Search for plans and the costs associated with them using the search box above. We provide individual, family, group and student health plan quotes for you to compare on all states and zip codes. Remember that having coverage leads to a healthier lifestyle as you can get regular doctor checkups and therefore a low-cost premium.


Virginia (VA)

Small Group Health Insurance Regulations

The State of Virginia defines a small group as a group of employees numbering from 2 - 50. Pursuant to the federal Health Insurance Portability and Accountability Act of 1996, medical coverage for groups of this size must be written on a guarantee issue basis. This prohibits insurance carriers from declining coverage to a group or individual employee based upon their past or present medical history. For those applying to a group health plan, credit for prior coverage must be given. Applicants lacking prior creditable coverage are subject to a 6 month look back, 12-month exclusionary period for pre-existing conditions by the carrier. Virginia insurance regulations allow for small group rates to be medically underwritten. Any insurance company offering small group health plans in the state must offer some standardized plans. These plans are identical in benefits, regardless of the insurance carrier, but rates can vary from one insurance company to the next by no more than 25%. For all other health plans offered by that company, the plans may be medically underwritten with no rate restrictions.

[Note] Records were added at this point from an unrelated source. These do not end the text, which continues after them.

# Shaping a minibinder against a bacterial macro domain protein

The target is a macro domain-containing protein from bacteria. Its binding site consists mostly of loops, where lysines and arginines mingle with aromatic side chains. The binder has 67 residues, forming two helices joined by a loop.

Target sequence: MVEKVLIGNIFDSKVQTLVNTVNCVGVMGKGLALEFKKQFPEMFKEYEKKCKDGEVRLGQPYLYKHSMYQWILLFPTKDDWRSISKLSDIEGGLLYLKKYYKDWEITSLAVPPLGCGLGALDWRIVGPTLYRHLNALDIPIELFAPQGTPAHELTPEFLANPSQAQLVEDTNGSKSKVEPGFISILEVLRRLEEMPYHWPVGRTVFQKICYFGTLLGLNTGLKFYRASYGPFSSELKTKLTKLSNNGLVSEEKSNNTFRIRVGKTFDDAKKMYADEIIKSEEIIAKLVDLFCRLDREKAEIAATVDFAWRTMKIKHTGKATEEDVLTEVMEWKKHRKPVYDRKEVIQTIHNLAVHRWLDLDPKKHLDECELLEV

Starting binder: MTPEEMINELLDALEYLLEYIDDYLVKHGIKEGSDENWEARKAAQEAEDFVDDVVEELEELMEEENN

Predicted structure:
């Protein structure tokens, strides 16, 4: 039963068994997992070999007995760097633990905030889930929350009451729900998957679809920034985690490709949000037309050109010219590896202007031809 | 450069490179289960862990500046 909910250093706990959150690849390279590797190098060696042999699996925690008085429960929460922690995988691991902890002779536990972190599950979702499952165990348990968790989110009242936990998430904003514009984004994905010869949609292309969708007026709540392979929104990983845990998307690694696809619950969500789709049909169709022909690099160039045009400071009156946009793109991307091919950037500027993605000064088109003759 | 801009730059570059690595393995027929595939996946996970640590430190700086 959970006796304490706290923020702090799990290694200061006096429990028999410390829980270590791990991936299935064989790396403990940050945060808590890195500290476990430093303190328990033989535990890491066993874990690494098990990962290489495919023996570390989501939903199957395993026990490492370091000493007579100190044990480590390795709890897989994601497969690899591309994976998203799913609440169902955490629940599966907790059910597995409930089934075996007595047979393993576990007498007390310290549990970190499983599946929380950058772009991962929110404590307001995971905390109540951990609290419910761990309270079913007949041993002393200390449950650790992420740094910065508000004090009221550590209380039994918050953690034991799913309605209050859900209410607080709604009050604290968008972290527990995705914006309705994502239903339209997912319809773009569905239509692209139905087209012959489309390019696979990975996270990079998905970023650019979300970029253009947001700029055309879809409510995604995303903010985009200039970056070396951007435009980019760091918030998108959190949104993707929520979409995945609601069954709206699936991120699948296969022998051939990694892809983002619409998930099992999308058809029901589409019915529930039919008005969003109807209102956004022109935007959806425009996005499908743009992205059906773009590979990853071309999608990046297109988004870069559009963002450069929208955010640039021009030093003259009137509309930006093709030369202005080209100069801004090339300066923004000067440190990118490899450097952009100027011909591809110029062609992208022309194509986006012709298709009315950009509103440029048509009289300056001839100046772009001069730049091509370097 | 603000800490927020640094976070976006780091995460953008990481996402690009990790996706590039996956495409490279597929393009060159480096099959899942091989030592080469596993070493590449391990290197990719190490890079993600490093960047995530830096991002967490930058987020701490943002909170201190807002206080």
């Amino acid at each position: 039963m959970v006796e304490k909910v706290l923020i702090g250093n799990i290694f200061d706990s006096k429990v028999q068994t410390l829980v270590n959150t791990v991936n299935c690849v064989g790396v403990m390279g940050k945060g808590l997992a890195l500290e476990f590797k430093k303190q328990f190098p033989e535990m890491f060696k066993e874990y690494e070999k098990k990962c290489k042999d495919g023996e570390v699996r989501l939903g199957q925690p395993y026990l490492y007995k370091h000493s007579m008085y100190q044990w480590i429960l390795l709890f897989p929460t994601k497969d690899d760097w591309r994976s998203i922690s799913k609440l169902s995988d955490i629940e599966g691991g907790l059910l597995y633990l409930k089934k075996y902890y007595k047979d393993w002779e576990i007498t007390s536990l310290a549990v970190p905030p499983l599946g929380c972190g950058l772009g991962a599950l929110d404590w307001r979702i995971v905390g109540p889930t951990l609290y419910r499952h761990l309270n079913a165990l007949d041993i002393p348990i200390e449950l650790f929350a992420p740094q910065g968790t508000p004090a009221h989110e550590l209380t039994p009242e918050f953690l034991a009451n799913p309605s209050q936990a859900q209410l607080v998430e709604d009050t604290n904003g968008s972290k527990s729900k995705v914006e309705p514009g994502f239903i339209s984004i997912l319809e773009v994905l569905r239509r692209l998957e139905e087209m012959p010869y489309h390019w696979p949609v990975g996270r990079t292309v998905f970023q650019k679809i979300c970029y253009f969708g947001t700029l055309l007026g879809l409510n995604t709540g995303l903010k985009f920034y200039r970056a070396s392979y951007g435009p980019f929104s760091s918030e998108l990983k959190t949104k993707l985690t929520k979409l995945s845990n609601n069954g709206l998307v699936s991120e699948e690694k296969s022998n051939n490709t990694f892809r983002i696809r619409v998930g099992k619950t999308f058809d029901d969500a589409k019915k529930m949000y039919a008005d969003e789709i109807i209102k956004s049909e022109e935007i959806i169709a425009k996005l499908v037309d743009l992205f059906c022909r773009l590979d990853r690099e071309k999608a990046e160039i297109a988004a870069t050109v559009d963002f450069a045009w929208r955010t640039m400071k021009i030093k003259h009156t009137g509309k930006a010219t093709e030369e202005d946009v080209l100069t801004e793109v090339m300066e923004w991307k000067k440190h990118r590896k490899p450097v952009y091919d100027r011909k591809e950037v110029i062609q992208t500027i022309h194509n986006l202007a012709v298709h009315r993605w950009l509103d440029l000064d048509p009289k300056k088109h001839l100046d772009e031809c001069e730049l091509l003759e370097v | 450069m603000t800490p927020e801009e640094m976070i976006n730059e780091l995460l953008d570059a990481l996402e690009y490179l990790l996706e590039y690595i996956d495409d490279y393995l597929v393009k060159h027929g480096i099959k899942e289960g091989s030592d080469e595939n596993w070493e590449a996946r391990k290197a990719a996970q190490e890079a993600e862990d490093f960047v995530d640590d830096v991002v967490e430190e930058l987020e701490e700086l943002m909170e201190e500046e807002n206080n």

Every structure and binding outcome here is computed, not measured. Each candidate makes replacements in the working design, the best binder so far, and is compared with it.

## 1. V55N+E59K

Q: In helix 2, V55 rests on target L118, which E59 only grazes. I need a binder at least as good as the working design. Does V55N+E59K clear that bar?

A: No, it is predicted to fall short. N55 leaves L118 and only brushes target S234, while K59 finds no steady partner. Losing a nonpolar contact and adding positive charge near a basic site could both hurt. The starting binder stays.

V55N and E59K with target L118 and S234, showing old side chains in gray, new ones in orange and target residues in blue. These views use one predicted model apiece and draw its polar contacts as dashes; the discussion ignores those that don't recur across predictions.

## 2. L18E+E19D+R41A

Virginia COBRA and Continuation Coverage

Virginia does not have a state mini-COBRA regulation. Federal COBRA laws apply to companies that employ more than 20 people. The federal COBRA laws require the employer to provide the option to a departing employee to remain on the group health plan for a minimum of 18 months. In special cases, some persons may be entitled to 36 months of continued COBRA coverage under federal law. Under COBRA you are entitled to the same benefits that you had under your employer's group plan and the benefits might include drug, dental, and vision care. The COBRA recipient is responsible for paying the insurance premiums that the employer was paying for the coverage along with 2%. If you lose your group coverage, you may also be able to purchase a conversion policy that is offered by the insurance company that managed your group plan. These are permanent individual health plans, but the premiums may be considerably higher than COBRA coverage or other individual health plans.